“I came from over there. I have been walking since sunrise.”

He had some account of my adventures, and my point of view as a religious mendicant. I knew I would have to ask the further road of him, but disliked the necessity. He waited patiently while I watched my friend, the fat chicken, explore an empty, dirty, bottomless basket for flies.

“I want to go west by way of Oil City,” I finally said.

He answered: “Oil City is reached by the north road, straight in front of you as you sit. It is about an hour’s walk to the edge of it. It is a sort of trap in the mountains. When you get in sight of it, keep on going down.” This he said very solemnly.

He put his hand on my shoulder: “Come in and rest and eat first. It won’t cost you a cent.”

I was hungry enough to eat a coffin handle, and so I looked at him and extended my hand. He was a handsome chap, with a grey mustache. His black coat was buttoned high. He was extra neat for a country merchant, and chewed his tobacco surreptitiously. His face was not so bony and stern as you might think.

I gave him an odd copy of the Tree of Laughing Bells, still remaining by me. He looked at the outside long, doing the cover more than justice. Then he opened it, with a certain air of delicate appreciation. I urged him to postpone reading the thing till I was gone.

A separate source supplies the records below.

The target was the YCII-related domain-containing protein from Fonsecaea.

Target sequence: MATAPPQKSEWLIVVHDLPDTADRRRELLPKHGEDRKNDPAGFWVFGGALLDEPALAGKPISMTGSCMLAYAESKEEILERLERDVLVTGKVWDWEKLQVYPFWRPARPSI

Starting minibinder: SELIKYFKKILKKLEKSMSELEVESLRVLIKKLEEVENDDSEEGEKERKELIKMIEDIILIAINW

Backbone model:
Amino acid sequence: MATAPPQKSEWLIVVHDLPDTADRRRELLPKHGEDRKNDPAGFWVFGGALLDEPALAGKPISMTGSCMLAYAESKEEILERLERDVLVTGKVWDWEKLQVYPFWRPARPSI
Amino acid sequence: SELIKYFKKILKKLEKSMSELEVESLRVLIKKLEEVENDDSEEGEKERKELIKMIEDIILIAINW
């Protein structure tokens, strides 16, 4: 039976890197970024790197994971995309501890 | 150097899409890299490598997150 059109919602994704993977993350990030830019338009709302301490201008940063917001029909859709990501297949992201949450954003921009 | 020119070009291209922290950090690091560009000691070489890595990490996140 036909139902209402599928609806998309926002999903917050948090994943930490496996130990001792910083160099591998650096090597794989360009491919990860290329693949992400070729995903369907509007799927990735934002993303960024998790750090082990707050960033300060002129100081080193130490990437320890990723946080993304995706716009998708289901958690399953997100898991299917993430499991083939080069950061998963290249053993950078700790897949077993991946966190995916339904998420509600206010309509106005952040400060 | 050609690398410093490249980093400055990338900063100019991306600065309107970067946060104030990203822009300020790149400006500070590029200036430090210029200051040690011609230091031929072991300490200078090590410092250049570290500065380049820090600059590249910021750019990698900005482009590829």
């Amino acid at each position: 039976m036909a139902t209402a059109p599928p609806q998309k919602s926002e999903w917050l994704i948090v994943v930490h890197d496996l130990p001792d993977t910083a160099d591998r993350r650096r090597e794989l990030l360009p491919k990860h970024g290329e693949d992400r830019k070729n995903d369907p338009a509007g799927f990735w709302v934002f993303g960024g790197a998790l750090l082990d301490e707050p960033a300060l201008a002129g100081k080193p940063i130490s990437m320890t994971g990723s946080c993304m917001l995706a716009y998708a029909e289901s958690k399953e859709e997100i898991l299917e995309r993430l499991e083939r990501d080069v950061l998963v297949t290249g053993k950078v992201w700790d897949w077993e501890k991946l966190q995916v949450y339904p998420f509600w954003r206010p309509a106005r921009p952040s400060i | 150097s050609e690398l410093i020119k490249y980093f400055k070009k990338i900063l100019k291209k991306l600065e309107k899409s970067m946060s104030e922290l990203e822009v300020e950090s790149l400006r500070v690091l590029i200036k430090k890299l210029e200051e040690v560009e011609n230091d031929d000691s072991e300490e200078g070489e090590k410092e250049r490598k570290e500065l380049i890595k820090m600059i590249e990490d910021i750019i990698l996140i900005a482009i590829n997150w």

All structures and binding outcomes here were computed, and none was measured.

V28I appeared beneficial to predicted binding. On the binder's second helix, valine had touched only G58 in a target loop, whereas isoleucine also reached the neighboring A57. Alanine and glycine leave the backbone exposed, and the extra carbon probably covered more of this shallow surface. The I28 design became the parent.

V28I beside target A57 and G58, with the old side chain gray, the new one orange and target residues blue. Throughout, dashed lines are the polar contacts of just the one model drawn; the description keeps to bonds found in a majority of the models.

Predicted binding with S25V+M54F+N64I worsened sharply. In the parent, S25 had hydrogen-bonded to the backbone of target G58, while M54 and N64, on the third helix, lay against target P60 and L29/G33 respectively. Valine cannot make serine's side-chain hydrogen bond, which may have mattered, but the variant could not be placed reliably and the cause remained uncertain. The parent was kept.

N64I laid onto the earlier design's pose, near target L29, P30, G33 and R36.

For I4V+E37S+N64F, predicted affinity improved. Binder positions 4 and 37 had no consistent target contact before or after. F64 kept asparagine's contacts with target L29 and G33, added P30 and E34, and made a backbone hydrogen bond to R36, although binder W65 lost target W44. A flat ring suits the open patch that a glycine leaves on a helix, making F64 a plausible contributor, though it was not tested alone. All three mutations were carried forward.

His store was high and long and narrow and cool. There was a counter to the west, a counter to the east. Behind the western one were tall coffin cupboards. As he proudly opened and shut them, one could not but notice the length of his fingers and their dexterity. He showed plain coffins and splendid coffins. He unscrewed the lid of one, that I might see the silky cushions within. They looked easier than last night’s lounge.

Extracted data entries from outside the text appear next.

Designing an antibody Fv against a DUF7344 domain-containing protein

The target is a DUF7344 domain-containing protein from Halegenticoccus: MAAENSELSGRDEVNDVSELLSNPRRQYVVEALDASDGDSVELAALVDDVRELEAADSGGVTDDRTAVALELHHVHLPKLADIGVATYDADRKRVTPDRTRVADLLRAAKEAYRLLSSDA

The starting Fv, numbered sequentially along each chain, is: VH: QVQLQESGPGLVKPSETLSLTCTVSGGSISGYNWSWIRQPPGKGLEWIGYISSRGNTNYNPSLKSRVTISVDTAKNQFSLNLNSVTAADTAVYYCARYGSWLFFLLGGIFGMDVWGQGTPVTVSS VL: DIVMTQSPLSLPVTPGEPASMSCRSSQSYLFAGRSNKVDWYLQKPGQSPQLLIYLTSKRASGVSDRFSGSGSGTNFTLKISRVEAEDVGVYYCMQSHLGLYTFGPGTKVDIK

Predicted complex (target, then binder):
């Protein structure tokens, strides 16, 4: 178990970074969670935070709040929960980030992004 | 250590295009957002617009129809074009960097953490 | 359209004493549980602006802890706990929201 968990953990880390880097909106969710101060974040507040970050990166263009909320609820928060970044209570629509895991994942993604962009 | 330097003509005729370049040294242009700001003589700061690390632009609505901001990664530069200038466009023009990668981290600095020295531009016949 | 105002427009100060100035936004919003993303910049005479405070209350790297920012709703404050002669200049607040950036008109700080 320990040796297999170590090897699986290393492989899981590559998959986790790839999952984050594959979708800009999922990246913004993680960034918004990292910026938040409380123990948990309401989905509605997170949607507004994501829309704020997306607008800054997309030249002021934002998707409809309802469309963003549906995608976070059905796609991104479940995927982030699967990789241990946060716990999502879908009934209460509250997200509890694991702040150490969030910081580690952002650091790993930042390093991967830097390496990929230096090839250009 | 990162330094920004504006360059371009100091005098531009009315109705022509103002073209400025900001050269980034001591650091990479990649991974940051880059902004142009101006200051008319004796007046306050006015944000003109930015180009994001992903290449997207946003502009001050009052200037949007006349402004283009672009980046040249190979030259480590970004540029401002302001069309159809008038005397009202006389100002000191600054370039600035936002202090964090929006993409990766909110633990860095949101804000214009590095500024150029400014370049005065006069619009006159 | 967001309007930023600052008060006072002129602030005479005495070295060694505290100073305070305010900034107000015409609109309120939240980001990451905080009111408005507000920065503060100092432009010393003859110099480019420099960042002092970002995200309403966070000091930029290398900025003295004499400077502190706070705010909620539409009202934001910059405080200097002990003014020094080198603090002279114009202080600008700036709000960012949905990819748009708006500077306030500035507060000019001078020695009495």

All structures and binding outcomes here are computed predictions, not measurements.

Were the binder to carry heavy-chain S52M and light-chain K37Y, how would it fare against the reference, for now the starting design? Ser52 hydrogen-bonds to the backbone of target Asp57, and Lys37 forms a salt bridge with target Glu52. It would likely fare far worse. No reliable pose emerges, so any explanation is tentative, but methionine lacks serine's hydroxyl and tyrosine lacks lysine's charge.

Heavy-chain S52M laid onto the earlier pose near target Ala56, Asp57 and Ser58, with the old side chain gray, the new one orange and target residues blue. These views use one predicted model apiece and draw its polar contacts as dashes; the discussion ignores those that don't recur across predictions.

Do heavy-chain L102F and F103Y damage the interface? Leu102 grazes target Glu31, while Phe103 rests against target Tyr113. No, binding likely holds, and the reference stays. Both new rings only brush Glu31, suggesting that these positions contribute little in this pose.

As he stepped across what might be called the international date line of the store, and entered the hemisphere of groceries, he began to look as though he would indulge in a merry quip. A faint flush came to his white countenance, that shone among the multi-colored packages.

Before us were the supplies of a rural general store, from the kitchen mop to the blue parlor vase. Hanging from the ceiling was an array of the flamboyant varnished posters of the seedsmen, with pictures of cut watermelons, blood-red, and portraits of beets, cabbages, pumpkins.